Before the US housing crisis, before the US financial crisis, before the European debt crisis, the Federal Reserve used to raise interest rates.
It’s been more than nine years since the US central bank hiked rates—which is a way policymakers tap the brakes on economic growth. In fact, the Fed has been doing the opposite. It’s been flooring the gas pedal on the economy (or at least trying to) by pushing interest rates to nearly 0%.
But there’s a huge desire among a lot of people to get back to the “good old days” of slowing things down. Why?
People who think raising rates is a good idea—they’re known as “hawks” in financial-ese—tend to point to a bunch of things. But for the most part, they note that the US unemployment rate has fallen sharply. It touched 5.1% in August, down from a crisis-era peak of 10% in late 2009.

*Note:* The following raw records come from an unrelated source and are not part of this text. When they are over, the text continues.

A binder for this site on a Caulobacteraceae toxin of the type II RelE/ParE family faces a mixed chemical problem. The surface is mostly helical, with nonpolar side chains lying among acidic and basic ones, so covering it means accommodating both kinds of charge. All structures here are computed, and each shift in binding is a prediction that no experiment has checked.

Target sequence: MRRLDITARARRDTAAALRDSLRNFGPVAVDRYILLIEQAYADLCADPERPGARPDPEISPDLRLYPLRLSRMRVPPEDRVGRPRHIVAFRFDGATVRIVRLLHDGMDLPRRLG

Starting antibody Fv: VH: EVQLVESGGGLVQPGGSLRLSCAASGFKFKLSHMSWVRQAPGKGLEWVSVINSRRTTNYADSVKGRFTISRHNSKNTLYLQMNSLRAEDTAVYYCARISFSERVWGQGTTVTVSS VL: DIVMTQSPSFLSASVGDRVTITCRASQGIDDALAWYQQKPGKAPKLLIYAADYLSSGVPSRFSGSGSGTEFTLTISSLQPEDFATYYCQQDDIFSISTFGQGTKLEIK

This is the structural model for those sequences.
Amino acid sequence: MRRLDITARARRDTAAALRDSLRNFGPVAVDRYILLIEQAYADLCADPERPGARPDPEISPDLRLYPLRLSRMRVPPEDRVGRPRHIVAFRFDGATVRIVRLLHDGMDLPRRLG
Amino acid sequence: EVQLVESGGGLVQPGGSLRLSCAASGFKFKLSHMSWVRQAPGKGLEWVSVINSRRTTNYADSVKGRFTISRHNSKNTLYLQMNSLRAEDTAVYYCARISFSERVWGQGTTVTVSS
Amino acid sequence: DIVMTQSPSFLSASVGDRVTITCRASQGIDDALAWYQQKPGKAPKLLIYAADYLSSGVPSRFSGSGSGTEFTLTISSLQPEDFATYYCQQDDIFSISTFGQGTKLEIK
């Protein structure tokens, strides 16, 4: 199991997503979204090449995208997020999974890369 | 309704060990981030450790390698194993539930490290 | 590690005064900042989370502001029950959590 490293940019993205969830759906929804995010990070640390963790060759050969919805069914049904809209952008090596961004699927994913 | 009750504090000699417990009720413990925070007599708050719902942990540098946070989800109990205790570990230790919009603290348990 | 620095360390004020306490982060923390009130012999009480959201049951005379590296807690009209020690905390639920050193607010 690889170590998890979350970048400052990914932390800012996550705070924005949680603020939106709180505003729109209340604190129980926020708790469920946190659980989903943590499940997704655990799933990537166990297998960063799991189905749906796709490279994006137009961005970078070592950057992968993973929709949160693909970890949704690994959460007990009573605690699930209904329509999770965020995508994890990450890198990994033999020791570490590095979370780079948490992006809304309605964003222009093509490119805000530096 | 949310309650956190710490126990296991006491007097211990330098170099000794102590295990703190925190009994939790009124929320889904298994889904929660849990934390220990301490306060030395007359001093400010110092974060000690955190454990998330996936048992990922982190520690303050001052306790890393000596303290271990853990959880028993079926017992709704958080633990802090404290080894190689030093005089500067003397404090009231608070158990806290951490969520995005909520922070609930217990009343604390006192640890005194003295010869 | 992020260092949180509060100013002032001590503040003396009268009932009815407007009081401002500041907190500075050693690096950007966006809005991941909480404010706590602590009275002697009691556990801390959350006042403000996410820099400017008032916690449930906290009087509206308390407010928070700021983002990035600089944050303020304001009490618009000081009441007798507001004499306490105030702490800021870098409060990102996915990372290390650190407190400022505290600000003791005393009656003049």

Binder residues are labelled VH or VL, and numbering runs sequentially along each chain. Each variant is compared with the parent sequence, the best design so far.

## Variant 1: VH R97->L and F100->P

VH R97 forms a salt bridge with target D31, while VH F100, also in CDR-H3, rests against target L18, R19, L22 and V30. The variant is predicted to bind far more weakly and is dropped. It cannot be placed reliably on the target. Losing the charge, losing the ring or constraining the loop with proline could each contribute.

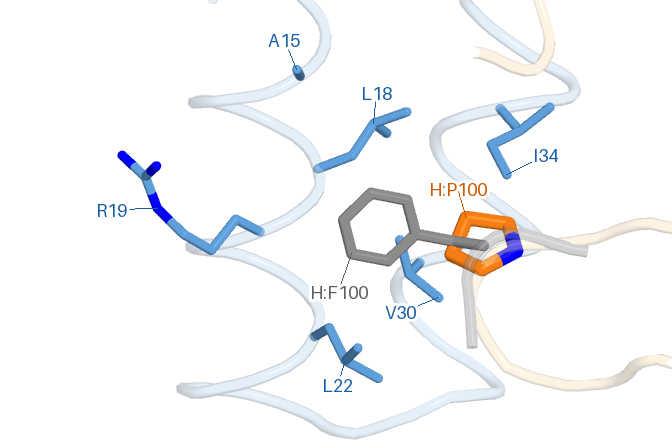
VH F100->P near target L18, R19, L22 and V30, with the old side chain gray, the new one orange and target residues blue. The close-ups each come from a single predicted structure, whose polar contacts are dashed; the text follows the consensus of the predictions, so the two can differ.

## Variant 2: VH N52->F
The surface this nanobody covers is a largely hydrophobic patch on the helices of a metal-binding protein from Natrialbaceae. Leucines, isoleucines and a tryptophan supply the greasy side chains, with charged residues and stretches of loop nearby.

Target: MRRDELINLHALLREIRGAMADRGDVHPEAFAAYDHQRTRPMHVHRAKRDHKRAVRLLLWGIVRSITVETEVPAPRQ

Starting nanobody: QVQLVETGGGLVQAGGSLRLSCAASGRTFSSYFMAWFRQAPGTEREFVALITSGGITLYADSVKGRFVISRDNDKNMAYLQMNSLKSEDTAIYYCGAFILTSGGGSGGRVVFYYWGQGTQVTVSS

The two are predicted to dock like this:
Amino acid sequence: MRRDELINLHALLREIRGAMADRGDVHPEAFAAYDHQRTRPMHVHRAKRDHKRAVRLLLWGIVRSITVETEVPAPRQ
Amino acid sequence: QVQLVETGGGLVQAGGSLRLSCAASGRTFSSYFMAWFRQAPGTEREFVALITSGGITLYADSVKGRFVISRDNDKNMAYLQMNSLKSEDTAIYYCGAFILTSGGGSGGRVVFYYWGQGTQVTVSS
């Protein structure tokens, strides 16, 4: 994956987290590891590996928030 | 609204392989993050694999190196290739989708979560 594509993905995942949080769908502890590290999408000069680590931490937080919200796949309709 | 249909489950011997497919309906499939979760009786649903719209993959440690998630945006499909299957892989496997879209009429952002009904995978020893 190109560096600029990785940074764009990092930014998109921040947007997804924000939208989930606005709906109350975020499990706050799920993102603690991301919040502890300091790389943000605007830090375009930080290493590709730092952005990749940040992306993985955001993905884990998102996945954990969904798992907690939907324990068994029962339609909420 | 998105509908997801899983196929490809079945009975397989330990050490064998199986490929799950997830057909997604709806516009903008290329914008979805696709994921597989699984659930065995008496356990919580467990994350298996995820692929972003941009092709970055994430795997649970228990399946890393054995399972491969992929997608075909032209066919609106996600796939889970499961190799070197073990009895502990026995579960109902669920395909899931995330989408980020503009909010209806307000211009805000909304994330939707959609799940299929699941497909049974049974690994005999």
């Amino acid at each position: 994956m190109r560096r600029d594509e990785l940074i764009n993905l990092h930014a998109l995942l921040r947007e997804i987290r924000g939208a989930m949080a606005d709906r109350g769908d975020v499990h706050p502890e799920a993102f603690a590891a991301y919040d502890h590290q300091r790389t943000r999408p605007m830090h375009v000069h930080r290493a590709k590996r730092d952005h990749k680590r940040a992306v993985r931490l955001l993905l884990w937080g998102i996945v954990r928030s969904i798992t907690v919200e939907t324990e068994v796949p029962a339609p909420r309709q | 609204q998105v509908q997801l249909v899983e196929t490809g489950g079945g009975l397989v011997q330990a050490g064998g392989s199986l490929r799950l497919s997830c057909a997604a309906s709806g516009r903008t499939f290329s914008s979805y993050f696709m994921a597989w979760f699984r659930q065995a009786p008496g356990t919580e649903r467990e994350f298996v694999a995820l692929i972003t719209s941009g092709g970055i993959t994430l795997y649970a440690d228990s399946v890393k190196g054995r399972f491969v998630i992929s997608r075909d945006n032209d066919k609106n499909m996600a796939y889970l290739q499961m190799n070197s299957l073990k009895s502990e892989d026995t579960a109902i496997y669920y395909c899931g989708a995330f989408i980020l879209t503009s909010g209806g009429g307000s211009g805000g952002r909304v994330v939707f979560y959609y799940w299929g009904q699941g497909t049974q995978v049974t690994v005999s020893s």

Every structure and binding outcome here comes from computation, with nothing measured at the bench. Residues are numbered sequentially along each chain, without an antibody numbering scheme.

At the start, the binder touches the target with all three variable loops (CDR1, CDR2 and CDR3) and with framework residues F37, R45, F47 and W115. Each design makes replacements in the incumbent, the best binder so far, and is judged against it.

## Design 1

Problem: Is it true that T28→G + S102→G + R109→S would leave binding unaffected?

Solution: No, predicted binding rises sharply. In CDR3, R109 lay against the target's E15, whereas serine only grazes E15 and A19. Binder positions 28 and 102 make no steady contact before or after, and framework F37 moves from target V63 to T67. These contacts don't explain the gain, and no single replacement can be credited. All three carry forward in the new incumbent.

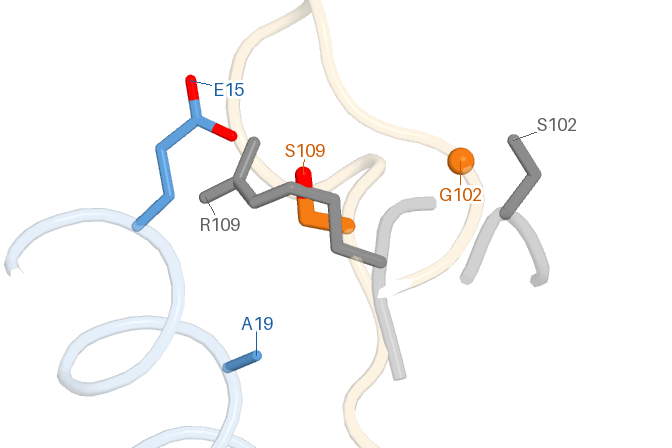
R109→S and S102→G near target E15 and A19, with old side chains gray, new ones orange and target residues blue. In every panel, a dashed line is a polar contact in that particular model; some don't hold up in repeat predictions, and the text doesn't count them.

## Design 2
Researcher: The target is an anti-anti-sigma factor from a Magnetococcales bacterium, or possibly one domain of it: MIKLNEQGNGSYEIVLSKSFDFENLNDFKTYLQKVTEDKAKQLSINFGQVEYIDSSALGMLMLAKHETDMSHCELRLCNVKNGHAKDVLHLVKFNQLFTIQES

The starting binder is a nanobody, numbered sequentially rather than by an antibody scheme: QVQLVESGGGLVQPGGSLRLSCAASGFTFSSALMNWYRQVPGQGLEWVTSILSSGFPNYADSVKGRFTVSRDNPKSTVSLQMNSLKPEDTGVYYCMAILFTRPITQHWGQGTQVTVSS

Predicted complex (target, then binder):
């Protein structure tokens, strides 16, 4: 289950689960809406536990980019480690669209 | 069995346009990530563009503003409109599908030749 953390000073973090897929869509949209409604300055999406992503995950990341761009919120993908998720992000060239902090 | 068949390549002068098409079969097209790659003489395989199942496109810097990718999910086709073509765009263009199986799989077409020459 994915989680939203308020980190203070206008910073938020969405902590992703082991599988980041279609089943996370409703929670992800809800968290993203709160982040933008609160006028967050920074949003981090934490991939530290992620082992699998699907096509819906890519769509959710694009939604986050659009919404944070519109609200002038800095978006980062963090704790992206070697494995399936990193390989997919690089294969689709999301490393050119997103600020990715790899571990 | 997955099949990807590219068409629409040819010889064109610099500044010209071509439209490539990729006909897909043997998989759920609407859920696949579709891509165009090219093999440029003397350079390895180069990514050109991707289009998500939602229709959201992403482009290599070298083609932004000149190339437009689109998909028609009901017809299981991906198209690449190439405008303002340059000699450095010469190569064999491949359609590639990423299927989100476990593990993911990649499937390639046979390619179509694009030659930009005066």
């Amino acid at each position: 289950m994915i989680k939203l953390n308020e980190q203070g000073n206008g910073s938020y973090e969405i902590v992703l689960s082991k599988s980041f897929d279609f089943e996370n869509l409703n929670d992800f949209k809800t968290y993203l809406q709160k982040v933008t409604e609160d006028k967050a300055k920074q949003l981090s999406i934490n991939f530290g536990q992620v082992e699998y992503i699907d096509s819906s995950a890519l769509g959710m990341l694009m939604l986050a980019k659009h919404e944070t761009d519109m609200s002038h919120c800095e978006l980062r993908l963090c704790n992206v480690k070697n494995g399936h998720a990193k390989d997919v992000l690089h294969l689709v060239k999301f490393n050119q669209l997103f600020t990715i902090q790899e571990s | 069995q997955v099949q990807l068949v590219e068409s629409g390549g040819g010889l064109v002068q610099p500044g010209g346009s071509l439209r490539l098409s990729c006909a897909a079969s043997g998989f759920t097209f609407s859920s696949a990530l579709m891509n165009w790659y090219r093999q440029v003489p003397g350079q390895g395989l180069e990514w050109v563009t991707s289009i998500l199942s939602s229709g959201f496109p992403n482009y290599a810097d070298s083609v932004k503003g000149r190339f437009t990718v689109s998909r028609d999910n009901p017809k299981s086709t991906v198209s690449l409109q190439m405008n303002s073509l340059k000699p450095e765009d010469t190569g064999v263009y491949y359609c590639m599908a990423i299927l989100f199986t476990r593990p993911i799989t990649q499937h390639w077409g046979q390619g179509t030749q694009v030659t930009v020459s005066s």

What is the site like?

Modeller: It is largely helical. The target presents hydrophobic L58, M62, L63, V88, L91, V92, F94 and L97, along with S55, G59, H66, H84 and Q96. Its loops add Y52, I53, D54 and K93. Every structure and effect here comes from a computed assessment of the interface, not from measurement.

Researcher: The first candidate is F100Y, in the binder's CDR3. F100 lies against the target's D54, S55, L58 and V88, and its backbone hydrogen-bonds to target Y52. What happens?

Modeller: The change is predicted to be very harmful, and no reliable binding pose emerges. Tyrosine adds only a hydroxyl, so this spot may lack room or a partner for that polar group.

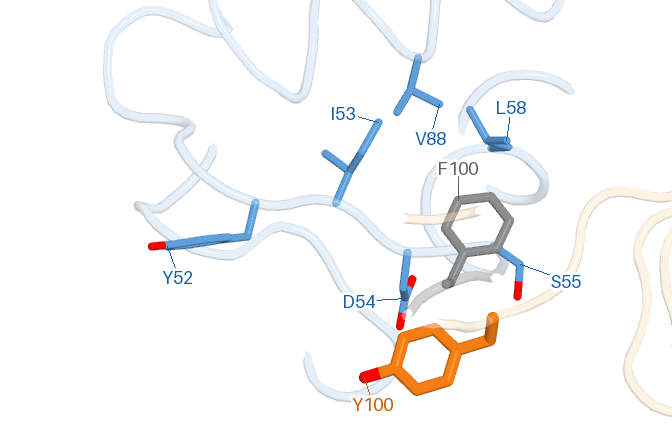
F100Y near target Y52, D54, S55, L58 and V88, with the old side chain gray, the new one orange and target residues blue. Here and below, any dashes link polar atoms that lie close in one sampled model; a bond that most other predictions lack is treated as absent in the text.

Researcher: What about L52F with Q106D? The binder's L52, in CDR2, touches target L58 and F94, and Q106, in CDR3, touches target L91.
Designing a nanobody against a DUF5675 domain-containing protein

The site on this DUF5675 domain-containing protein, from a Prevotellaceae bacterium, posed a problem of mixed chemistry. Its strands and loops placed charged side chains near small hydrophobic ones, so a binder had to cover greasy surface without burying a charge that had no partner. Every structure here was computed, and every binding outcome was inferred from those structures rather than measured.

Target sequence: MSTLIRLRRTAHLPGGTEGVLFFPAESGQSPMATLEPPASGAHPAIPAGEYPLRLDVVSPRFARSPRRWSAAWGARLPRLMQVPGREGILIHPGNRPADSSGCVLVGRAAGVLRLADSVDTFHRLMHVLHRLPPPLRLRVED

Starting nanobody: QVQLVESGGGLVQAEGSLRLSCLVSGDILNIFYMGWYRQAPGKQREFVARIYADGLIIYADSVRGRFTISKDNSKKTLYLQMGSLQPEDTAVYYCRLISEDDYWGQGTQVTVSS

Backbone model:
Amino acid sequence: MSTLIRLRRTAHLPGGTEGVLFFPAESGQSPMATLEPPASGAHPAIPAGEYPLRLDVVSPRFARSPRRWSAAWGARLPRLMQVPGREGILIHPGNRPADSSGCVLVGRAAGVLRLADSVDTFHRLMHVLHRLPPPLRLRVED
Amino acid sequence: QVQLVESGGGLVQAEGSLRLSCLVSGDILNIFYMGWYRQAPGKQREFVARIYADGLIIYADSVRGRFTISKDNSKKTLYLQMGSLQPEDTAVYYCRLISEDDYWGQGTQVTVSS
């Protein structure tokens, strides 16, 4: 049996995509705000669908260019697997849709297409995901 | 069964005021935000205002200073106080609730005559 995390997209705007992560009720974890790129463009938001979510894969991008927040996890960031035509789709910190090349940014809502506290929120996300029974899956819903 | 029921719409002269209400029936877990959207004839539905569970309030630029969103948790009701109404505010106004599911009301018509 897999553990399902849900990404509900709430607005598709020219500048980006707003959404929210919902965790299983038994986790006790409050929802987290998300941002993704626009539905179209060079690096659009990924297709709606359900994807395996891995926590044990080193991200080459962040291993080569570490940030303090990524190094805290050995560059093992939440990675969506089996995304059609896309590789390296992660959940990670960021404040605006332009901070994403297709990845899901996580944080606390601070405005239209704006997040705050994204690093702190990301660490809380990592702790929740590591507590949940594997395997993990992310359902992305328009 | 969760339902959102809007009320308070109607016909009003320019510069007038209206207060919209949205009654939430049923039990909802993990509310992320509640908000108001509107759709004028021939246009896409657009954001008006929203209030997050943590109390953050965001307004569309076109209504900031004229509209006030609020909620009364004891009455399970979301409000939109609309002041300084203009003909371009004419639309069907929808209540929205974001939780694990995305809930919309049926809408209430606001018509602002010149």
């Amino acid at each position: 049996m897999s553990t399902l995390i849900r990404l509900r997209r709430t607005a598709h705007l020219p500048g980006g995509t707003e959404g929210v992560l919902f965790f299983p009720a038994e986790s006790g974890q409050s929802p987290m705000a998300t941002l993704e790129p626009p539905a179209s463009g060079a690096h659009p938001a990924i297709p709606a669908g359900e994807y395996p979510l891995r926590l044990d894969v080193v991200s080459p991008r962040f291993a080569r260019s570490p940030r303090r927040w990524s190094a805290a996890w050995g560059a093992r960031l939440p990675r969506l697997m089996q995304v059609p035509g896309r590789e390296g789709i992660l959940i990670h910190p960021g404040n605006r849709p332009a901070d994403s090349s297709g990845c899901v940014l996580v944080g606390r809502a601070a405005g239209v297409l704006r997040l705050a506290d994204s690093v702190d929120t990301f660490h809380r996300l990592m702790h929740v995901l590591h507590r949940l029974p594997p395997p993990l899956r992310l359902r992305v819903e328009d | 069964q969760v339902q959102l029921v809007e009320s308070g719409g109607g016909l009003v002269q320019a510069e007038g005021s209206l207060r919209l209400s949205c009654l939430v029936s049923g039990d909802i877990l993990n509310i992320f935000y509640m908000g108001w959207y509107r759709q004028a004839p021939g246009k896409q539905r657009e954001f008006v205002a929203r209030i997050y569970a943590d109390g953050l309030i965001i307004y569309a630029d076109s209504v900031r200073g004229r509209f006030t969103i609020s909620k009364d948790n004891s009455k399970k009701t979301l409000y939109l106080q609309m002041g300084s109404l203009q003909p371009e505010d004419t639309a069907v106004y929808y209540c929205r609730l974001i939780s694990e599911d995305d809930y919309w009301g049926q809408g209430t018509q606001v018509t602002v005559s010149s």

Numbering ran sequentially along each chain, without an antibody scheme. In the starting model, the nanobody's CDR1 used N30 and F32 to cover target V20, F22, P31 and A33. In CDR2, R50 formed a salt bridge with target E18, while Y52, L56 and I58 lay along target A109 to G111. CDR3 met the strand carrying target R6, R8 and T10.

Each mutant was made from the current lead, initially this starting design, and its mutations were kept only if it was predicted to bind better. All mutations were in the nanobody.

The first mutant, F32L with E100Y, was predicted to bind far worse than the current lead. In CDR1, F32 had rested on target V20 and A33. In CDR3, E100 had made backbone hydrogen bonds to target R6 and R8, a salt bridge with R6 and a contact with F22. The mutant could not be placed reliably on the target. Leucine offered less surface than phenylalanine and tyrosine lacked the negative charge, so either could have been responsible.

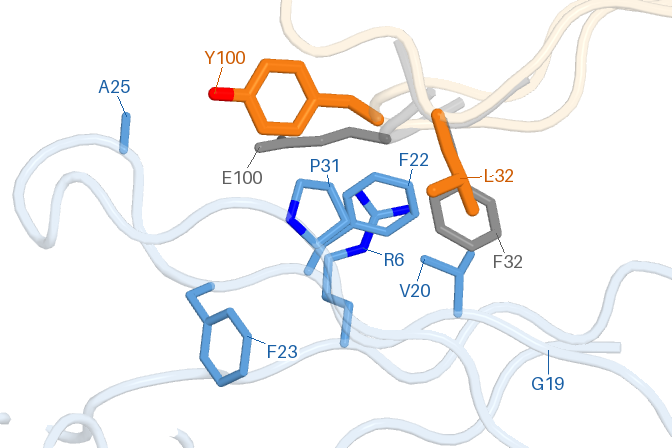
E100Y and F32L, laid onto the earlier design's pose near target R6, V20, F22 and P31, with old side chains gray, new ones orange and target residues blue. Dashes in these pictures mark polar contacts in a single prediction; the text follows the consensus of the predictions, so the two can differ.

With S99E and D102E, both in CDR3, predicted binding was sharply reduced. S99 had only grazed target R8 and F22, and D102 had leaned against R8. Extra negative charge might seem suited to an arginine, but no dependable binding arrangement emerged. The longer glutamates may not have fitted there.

That’s below the average of 6% for the last 20 years. In other words, unemployment is pretty much back to normal. From their perspective, the Fed has done its job. Now the central bank should try to get back to a more ordinary interest rate policy. Sounds reasonable enough.
But the US unemployment rate is just one of the ways you can measure the health of US labor markets. And not all these metrics look so hot. For instance, a broader gauge of unemployment known as the U-6 rate includes workers who’ve stopped looking for work because they don’t think they can get a job, or those who are working part-time because they can’t find full-time work. The U-6 gauge also shows improvement, falling to 10.3% in August.
But that’s not terrific. A reading of 10.3% is on par with the worst days of the “jobless recovery” after the 2001-02 recession. That’s a far cry from the “maximum employment” that is a Federal Reserve objective set by law.
The law governing the Fed also sets other goals, including price stability. The Fed’s super-easy-money policy hasn’t quite gotten it back to the right spot either.
In practice, the Fed aims to hit an inflation target—defined by the so-called PCE inflation gauge, excluding food and energy—of roughly 2% a year. It’s not there yet. In fact, it’s going in the wrong direction. PCE inflation, excluding food and energy, was 1.2% in July, the most recent data available. (This is the Fed’s most important gauge of inflation.) That’s the lowest since 2011, when the US was scrambling to escape the deflationary vortex set off by the Great Recession and financial crisis.
Now, global economic and financial forces are threatening to pull the US back into deflation once again. For instance, as expectations have grown that the Fed might raise interest rates, investors grabbed dollars in currency markets, pushing up its value. (You can think about interest rates as how much you earn for holding dollars, so higher rates make them more desirable.)
The rising dollar adds to deflation worries, as it makes imports cheaper.
Weak demand in China has factories there sharply cutting prices on goods, a lot of which are eventually imported to the US. This deflationary pressure is another reason why prices are having trouble climbing to the Fed’s target. And that argues for holding off on raising rates, at least until the economy is running hot enough to offset the downdrafts from overseas.
Meanwhile, the slowdown in China has sent financial markets into a tizzy lately. While the Fed wants to avoid the appearance of propping up stocks every time the market has a hiccup, the central bank is also concerned about how a decline in the market—the S&P 500 is down about 5% so far this year—can bleed into the real economy by making consumers less confident.
Even more important, the US corporate bond market fell along with the stock market. That widened the spread between yields on corporate bonds and the safety benchmark of US Treasurys. Translation? It’s gotten more expensive for businesses to borrow.
Widening credit spreads aren’t a red flag to worry about. When markets are choppy, investors get tighter with their money. But, effectively, it means borrowing costs have already gone up a little bit—which is exactly what the Fed would be doing if it raised interest rates.
In other words, the Fed doesn’t have to hike rates. The global economy and financial markets have already done it. The US central bank would be wise to hold its fire and see how the US economy—still finding its footing after the Great Recession—fares in response, before piling on an interest rate increase of its own.